No esperaban que Wu Ruo lo presentara como su esposo. Después de todo, él siempre había detestado la idea de casarse con un hombre, y ni siquiera mencionaba el nombre de Hei Xuanyi ni los preparativos de la boda antes del gran día. Cuanto más se acercaba la fecha, más deprimido se mostraba. Incluso llegaron a preocuparse de que algún día pudiera suicidarse. Pero ahora, apenas tres días después de la boda, había cambiado mucho.
Hei Xuanyi tomó la taza de té que el mayordomo había servido y se la ofreció a Wu Qianqing y Guan Tong. Tras llamarlos suegro y suegra, no dijo nada más.

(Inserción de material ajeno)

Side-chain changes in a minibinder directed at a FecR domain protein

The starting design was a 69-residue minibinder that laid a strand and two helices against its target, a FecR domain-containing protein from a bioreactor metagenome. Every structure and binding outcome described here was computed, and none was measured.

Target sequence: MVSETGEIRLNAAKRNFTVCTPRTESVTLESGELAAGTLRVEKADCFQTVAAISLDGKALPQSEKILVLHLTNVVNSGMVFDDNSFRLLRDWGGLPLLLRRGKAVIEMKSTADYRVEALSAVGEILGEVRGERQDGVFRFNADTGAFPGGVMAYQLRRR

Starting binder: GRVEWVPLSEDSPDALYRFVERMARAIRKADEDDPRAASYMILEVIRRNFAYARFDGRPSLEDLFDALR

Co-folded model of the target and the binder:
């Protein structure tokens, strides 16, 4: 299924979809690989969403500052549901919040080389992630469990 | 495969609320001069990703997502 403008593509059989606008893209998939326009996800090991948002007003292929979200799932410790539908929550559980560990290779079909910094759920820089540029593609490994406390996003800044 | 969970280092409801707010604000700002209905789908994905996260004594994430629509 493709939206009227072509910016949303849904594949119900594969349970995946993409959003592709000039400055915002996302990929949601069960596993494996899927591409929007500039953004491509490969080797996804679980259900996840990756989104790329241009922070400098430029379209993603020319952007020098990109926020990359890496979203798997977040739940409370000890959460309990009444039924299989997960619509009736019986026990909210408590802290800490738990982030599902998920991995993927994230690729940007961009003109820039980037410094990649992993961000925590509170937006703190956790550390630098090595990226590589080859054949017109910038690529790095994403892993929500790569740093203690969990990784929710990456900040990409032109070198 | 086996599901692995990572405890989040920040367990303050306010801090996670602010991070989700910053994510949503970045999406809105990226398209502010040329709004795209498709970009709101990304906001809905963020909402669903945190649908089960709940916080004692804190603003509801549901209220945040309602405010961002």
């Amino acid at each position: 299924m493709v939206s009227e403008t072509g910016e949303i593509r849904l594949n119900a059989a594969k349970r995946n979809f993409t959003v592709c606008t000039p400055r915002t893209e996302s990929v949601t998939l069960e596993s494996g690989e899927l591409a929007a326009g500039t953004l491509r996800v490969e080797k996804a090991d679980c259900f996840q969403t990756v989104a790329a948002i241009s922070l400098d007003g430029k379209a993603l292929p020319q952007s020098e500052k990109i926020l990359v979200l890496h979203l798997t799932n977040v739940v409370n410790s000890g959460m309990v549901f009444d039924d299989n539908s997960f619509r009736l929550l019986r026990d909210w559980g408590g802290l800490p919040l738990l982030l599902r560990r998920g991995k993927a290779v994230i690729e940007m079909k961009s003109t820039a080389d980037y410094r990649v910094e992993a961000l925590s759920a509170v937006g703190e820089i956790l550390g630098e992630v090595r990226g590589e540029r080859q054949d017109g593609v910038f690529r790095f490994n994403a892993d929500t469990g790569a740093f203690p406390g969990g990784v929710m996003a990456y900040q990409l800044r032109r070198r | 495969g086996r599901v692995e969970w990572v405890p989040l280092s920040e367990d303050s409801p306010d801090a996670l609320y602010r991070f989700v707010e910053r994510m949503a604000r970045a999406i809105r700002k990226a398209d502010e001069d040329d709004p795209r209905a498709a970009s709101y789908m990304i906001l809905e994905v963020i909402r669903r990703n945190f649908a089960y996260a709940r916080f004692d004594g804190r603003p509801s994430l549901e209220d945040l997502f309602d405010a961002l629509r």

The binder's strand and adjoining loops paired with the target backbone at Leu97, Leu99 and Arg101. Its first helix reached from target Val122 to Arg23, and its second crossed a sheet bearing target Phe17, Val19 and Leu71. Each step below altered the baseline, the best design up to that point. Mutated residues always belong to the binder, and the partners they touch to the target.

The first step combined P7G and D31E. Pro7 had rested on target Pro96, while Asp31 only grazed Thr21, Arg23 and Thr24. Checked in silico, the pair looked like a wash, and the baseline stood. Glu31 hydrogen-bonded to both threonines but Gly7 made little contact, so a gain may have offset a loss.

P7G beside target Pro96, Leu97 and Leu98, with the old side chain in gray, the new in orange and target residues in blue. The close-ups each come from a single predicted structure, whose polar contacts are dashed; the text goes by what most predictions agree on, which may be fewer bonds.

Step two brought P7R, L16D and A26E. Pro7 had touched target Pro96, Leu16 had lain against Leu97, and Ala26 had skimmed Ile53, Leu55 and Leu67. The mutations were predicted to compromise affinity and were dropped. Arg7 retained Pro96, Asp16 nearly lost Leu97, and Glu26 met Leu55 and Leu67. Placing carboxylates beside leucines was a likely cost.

Wu Qianqing pudo notar que no era alguien hablador. Intentó romper el silencio, pero la imponente y distante presencia de Hei Xuanyi lo intimidó, incluso más que la de Wu Chenzi. Se sentó con incomodidad, y el ambiente en la habitación se volvió gélido.

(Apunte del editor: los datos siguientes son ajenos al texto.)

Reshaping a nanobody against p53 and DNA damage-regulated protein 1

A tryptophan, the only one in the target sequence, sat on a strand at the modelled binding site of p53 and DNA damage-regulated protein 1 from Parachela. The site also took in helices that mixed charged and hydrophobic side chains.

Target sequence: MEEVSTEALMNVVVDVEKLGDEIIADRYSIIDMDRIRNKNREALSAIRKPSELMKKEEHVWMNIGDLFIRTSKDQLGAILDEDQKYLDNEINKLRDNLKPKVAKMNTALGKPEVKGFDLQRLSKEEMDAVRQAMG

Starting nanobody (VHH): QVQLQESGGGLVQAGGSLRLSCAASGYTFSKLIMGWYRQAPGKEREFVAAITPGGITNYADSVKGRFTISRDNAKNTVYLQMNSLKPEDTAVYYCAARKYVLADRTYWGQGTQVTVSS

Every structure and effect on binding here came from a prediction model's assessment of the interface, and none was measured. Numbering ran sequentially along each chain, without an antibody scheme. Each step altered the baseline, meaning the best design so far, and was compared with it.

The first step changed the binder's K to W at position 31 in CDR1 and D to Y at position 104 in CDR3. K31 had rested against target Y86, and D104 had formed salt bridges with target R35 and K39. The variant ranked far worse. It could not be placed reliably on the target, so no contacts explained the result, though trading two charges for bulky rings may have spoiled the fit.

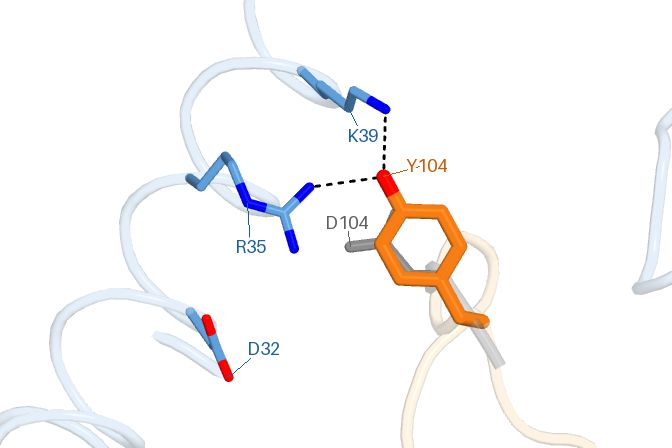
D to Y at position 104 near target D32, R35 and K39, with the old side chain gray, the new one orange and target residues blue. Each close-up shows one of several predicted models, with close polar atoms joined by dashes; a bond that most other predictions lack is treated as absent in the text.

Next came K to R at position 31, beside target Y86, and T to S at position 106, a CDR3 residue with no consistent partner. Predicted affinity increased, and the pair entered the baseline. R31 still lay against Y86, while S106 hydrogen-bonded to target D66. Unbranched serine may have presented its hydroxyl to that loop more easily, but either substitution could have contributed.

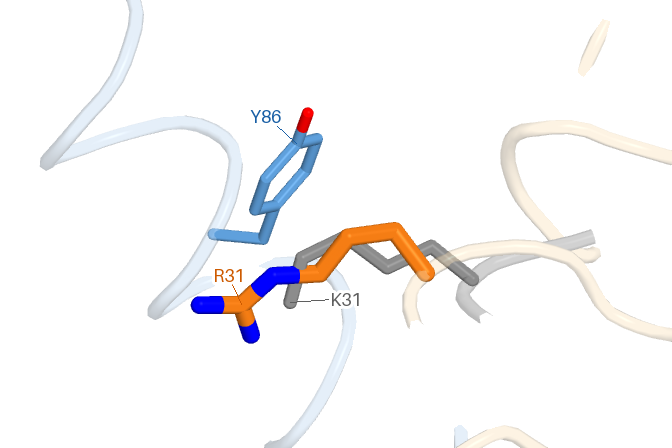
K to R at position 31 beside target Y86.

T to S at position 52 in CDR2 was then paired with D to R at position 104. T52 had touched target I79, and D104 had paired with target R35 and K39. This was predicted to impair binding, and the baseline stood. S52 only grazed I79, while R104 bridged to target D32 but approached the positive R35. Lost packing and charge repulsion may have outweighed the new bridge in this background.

Wu Ruo le hizo una señal a Wu Xu.
Wu Xu entendió de inmediato y llevó a los demás sirvientes fuera de la habitación, cerrando la puerta. Solo quedaron los guardias de Hei Xuanyi custodiando la entrada.
—Padre, Hei… —Wu Ruo tosió levemente— Xuanyi tiene conocimientos médicos. ¿Podría tomarte el pulso? Tal vez pueda ayudarte a recuperarte.
Aunque su padre fingía no importarle la pérdida de su poder, Wu Ruo sabía que en realidad lo lamentaba profundamente. Debía sentirse impotente por no poder proteger a su familia.
—Por favor, Xuanyi —los ojos de Wu Qianqing brillaron con esperanza.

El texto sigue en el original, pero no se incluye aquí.